The Chief Weirdo at the Pentagon

Rumsfeld Must Go

By BRIAN CLOUGHLEY

The new-model, compassionate, caring, tender-hearted, public-related Donald Rumsfeld flew to Iraq Christmas Eve, and went to Mosul. We are assured by the Pentagon that the Mosul visit by their CEO was - but of course - planned well before the carnage in the mess hall and that Rumsfeld went to see wounded soldiers because he is a caring and compassionate sort of guy. Pass the sick bag, Alice.

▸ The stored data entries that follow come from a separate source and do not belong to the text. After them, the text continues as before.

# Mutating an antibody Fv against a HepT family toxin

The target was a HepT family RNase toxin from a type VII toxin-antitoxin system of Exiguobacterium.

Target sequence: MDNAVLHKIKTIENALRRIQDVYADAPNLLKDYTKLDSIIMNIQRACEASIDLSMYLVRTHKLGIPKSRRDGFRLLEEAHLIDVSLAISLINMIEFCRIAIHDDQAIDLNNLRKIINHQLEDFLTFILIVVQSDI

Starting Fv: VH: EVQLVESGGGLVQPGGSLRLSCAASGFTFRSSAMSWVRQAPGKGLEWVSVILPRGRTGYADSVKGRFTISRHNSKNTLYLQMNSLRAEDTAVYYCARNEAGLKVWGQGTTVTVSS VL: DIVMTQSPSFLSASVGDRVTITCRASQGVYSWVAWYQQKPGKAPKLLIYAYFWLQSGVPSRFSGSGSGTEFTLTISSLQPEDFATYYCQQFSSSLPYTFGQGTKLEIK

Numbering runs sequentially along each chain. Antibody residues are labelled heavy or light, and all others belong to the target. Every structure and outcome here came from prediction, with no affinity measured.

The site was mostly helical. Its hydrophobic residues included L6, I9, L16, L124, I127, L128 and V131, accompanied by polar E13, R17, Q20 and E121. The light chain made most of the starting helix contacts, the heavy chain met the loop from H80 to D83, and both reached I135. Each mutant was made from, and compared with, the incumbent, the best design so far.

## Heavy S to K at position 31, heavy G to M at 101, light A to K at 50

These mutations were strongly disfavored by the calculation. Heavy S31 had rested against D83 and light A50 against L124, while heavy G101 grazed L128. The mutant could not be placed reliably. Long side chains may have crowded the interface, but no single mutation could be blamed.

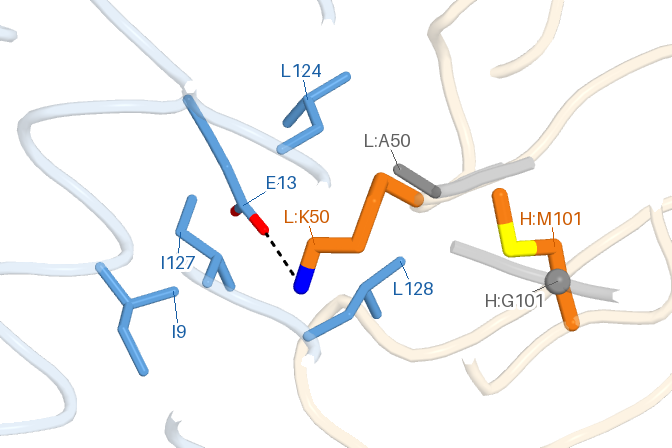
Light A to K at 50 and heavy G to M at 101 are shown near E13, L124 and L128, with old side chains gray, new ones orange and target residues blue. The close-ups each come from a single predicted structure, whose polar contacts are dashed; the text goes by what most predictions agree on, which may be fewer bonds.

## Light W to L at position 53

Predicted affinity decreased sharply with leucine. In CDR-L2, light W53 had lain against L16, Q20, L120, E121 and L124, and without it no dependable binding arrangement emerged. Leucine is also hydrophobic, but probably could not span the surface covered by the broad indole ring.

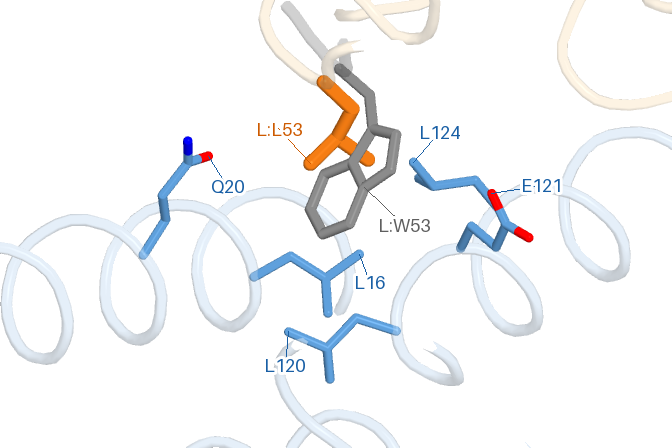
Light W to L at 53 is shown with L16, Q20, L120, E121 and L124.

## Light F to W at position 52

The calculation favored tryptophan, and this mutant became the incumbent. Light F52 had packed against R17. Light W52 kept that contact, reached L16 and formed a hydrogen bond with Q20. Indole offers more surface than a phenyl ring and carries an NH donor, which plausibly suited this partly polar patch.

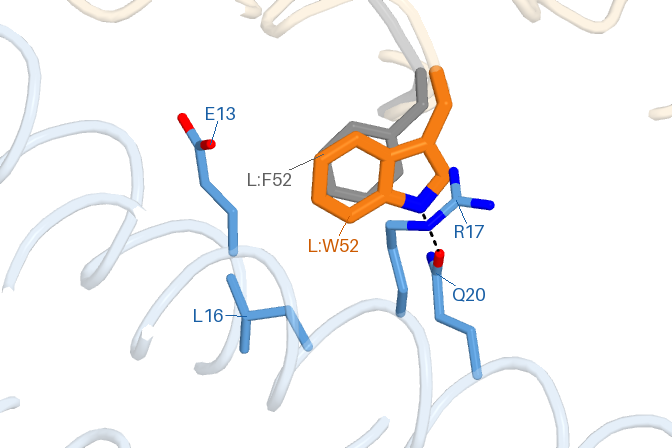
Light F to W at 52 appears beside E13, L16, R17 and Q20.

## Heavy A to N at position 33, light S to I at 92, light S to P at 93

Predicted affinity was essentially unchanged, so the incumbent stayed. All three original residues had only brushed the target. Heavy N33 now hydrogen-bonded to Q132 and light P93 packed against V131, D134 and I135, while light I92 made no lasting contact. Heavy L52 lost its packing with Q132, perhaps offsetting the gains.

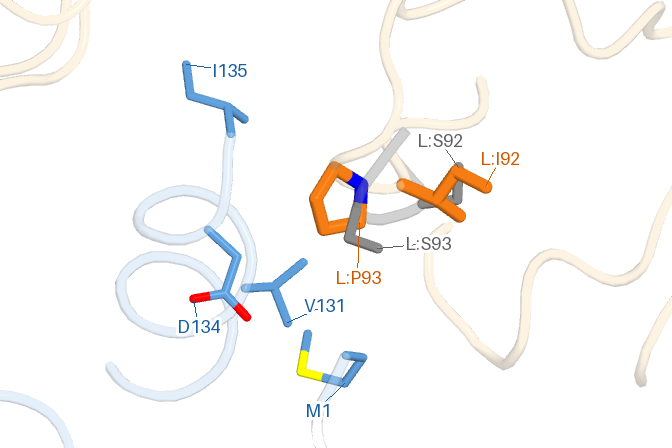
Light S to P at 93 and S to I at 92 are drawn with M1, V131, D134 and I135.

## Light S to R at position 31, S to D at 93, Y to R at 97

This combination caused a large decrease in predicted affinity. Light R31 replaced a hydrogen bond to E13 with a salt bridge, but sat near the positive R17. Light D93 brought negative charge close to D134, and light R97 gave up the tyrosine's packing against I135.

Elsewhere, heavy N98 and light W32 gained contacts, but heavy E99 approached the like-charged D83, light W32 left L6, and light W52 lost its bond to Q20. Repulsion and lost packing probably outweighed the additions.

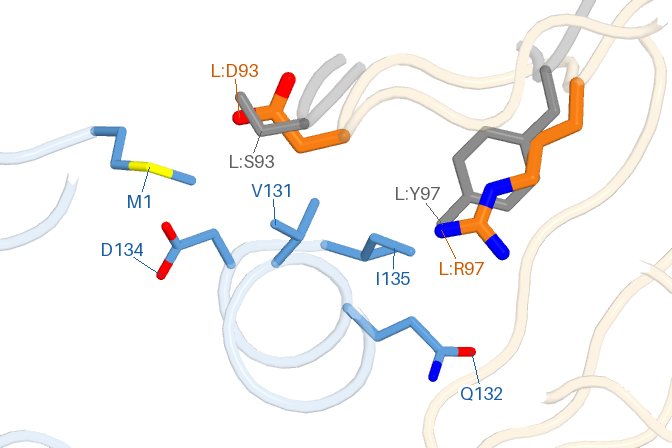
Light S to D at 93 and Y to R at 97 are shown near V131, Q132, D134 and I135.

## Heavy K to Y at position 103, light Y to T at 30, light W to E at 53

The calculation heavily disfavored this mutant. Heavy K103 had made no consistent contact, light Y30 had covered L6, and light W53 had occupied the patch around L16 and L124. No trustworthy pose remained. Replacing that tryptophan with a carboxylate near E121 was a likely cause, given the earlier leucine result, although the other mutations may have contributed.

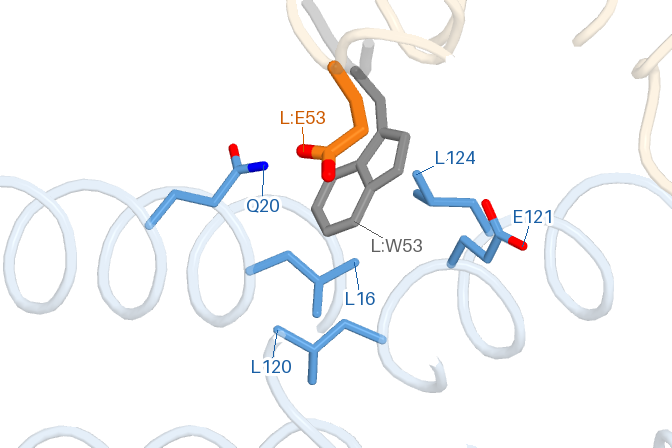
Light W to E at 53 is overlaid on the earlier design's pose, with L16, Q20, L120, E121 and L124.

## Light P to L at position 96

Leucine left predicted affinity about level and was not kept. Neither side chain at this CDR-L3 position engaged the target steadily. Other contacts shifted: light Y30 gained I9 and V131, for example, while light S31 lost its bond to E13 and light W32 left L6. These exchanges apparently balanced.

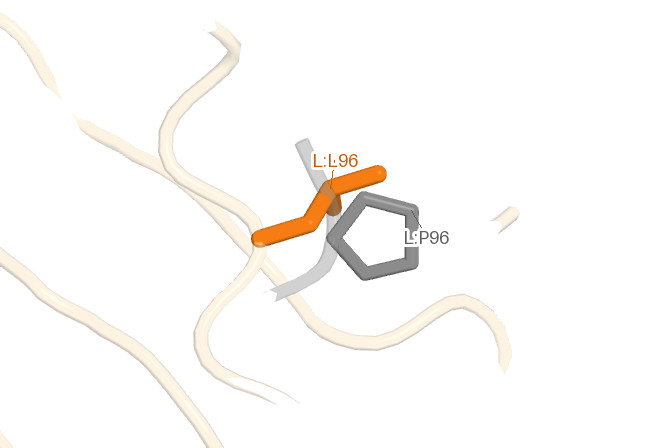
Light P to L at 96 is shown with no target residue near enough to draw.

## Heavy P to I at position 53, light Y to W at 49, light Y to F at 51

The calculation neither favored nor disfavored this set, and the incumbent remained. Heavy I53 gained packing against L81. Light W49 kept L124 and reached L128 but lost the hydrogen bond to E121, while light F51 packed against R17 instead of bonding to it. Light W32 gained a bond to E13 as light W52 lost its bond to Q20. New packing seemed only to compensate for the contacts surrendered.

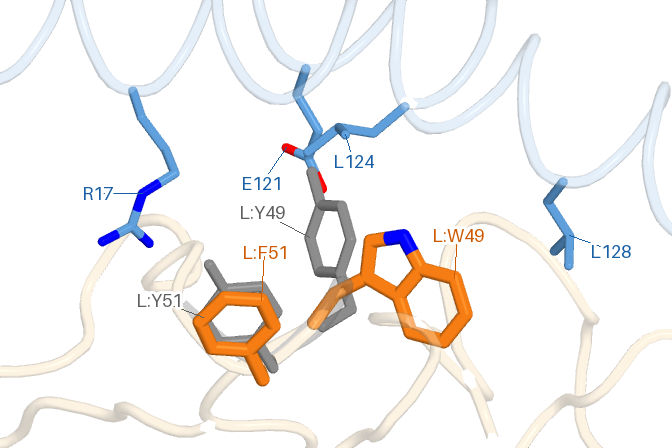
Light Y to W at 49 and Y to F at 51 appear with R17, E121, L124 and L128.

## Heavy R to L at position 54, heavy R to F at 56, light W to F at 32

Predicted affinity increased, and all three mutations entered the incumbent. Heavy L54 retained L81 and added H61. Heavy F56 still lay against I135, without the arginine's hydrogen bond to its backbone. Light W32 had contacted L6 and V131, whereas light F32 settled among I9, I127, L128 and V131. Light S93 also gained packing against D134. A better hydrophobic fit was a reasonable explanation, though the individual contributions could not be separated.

There is abundant evidence that Rumsfeld, described by Bush as an "doing a very fine job" as his Secretary for War and Incompetence, is an insensitive creep who has all the tender feelings, urbane charm, moral awareness and civilized manners of the recently not-appointed Bernard Kerik. His antics at the Pentagon have been a disaster for the United States. He has proved to be Osama bin Laden's Secret Weapon, such is his never-failing aptitude for clumsy and callous statements that are the hair-tearing despair of his supporters, some of whom are beginning to realize he is CEO of the greatest military shambles that has befallen America since Kennedy and MacNamara began the Vietnam War.

On May 6, 2004 The Economist carried a cover piece titled "Resign, Rumsfeld". This exhortation, coming from a publication that believes the world is a better place for having CEOs who display some of the more unpleasant characteristics of Attila the Hun, was an extraordinary yet appropriate demand for removal of a man who is arrogant, evasive, mendacious and stupid.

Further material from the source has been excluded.